奈米快閃記憶體之特性與研究

Abstract

傳統的非揮發性記憶體是利用複晶矽浮停閘(floating gate)做為載子儲存的單元,當浮停閘儲存由通道注入的電子之後,元件的起始電壓就會發生改變,利用起始電壓的差異作為記憶體0 和1 邏輯的定義。隨著系統晶片(SOC)的發展，持續降低互補式金氧半(CMOS)場效電晶體元件中的閘極判電層及非揮發性記憶體(non-volatile memories)中的複晶矽層間介電層(inter-poly dielectric)厚度以提高元件密度及降低操作電壓變得十分重要。但當氧化層厚度小於7奈米時，原本儲存於複晶矽浮停閘內的電荷，很容易因為氧化層中的缺陷，形成漏電流路徑，一旦穿隧氧化層(tunnel oxide)出現漏電路徑,儲存的電荷就會全部流失,記憶體就會失效。於是，以奈米點(nano dot)為儲存介質的新式NVM結構被提出以作為離散式儲存方式的記憶體，以順應尺寸微縮以及維持好的儲存能力等特性。在本篇論文中，我們利用金屬材料來製作出以奈米點或薄膜做為補陷電子媒介的記憶體 利用半導體或金屬奈米點作為電荷儲存的單元，在元件的反覆操作下,即使穿隧氧化層產生缺陷或漏電路徑,所損失掉的儲存電子,僅是單一奈米點的電子漏失,對整體元件特性的影響並不明顯。因此,穿隧氧化層的厚度得以縮減,使得操作速度提升,元件積集度增加,元件可操作的次數(endurance)以及保存時間(retention)也同時得到改善，當電子儲存在奈米點時,由於庫倫阻絕(Coulomb blockade)效應,儲存的電子會限制後續電子的注入。奈米點的庫倫阻絕效應使得記憶體元件的儲存及操作更加的穩健。
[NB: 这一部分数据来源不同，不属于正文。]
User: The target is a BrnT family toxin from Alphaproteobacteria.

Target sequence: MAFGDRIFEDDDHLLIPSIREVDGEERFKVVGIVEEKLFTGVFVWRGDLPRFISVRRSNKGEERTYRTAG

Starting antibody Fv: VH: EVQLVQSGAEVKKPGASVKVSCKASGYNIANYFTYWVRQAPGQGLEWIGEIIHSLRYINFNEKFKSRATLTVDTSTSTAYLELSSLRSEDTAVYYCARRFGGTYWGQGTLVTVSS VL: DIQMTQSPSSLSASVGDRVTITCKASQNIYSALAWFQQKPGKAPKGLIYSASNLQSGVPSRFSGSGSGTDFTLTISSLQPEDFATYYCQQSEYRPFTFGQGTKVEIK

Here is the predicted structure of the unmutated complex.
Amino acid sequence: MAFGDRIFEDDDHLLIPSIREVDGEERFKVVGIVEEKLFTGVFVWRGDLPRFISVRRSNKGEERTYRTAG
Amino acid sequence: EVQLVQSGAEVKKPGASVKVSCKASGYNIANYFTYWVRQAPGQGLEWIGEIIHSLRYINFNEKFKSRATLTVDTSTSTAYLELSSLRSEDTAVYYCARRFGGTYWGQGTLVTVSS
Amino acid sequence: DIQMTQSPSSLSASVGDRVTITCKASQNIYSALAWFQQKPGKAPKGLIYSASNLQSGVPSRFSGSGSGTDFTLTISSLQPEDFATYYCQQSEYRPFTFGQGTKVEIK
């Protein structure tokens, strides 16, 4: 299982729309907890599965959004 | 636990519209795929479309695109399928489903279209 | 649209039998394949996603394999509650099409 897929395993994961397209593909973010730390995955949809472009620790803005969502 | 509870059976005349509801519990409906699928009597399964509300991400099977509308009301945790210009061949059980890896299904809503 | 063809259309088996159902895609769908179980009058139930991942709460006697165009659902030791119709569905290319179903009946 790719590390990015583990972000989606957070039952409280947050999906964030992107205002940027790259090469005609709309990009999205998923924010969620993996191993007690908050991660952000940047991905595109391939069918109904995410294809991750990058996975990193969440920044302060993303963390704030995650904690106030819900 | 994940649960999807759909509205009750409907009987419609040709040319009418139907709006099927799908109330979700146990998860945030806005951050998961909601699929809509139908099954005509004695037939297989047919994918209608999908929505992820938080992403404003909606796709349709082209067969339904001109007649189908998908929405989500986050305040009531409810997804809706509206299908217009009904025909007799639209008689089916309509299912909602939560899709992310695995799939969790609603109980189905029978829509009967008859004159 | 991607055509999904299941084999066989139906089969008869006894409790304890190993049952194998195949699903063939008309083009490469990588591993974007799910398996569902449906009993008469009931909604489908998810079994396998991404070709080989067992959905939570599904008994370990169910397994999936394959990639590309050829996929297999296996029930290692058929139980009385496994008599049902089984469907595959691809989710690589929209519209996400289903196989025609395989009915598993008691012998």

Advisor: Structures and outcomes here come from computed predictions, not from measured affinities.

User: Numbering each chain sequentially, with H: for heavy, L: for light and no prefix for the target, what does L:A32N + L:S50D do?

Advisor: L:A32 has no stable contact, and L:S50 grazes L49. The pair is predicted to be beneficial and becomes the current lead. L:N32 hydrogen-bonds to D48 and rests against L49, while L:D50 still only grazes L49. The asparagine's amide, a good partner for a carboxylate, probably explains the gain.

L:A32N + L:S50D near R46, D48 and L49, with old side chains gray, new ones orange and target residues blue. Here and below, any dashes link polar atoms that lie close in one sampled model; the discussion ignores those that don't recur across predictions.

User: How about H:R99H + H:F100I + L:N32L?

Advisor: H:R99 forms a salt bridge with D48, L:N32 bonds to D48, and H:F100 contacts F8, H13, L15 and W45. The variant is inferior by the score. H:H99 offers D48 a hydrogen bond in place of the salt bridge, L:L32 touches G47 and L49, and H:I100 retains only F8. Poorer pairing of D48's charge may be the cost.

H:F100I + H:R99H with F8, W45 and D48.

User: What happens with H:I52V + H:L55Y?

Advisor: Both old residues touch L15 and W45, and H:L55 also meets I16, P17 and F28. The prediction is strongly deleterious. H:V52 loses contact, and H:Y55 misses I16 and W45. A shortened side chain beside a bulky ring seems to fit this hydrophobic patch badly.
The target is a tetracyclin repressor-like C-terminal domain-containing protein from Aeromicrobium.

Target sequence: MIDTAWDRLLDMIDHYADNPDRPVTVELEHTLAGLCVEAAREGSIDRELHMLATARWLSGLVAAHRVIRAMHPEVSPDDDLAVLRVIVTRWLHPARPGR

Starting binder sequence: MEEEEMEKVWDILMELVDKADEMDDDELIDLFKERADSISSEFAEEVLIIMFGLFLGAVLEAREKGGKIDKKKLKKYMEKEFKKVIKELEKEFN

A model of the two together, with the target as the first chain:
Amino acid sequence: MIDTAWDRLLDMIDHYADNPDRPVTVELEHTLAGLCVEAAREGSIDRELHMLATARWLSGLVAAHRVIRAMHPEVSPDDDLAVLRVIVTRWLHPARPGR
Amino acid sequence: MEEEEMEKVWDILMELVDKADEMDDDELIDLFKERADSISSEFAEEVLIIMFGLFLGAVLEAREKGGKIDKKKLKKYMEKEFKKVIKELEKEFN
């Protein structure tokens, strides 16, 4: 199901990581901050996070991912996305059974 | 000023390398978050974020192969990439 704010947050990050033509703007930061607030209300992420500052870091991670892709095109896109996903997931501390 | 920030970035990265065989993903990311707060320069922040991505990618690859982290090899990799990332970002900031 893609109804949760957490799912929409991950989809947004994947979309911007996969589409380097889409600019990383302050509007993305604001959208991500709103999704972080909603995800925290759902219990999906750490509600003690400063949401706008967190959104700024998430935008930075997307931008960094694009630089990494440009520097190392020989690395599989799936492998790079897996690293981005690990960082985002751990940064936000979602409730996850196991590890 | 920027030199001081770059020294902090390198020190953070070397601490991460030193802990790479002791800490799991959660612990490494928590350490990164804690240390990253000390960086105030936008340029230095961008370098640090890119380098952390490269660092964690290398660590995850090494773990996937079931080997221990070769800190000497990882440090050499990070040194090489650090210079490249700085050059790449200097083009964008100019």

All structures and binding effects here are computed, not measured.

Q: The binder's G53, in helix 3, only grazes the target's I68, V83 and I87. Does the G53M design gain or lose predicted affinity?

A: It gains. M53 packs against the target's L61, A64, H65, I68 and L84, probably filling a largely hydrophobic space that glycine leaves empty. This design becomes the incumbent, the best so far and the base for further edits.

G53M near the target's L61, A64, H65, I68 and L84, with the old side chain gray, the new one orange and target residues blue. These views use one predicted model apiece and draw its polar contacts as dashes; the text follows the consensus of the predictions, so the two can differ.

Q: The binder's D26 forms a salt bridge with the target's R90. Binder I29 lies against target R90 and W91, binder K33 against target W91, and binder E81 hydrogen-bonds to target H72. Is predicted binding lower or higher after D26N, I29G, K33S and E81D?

首先，本研究提出於穿隧氧化層上利用雙電子槍蒸鍍系統將金屬材料-鉑(Pt)沉積在試片上，之後覆蓋上SiO2做為控制氧化層，再經由高溫退火使之形成奈米點，以製造出奈米點結構記憶體。藉由這種方法我們可以得到具有低外加偏壓、大記憶窗口、快速寫入/抹除速度、高穩定性的非揮發性記憶體。同時，我們也預測可以用元件做一個單元儲存兩個位元的操作方式。因此，我們認為，利用Pt作為奈米點結構記憶體的材料是很有潛力且備受期待的。

In a conventional nonvolatile memory, charge is stored in a polysilicon floating gate (FG) surrounded by dielectrics. The scaling limitation stems from the requirement of very thin tunnel oxide layer. For FG, once the tunnel oxide develops a leakage path under repeated write/erase operation, all the stored charge will be lost. For the system-on-chip (SOC) application, a continuously scaling of the gate dielectrics for complementary metal oxide semiconductor (CMOS) and inter-poly dielectrics (IPDs) for electrically-erasable programmable read-only-memory (EEPROM) and stacked-gate flash memory is needed to obtain high density and low operation voltage. But when oxide thickness is less than 7nm, the charge stored in the floating gate forming leakage path easily due to defects in the oxide, thus induces data error. To overcome the limits of the conventional FG structure, other kinds of nonvolatile memories such as SONOS and nanocrystal memories which stored electrons in discrete traps are mostly mentioned, hence several characteristics such as scaling down and good storage maintenance can be reached. In this thesis, we successfully fabricated nanocrystral memory device by using metal materials. Nanocrystal charge storage offers several advantages, the main one being the potential to use thinner tunnel oxide without sacrificing nonvolatile. This is a quite attractive proposition since reducing the tunnel oxide thickness is a key to lowering operating voltages and/or increasing operating speeds. The improved scalability results not only from the distributed nature of the charge storage, which makes the storage more robust and fault-tolerant, but also from the beneficial effects of Coulomb blockade. A local leaky path will not cause a fatal loss of information for the nanocrystal nonvolatile memory device. Also, the nanocrystal memory device can maintain good retention characteristics and lower the power consumption.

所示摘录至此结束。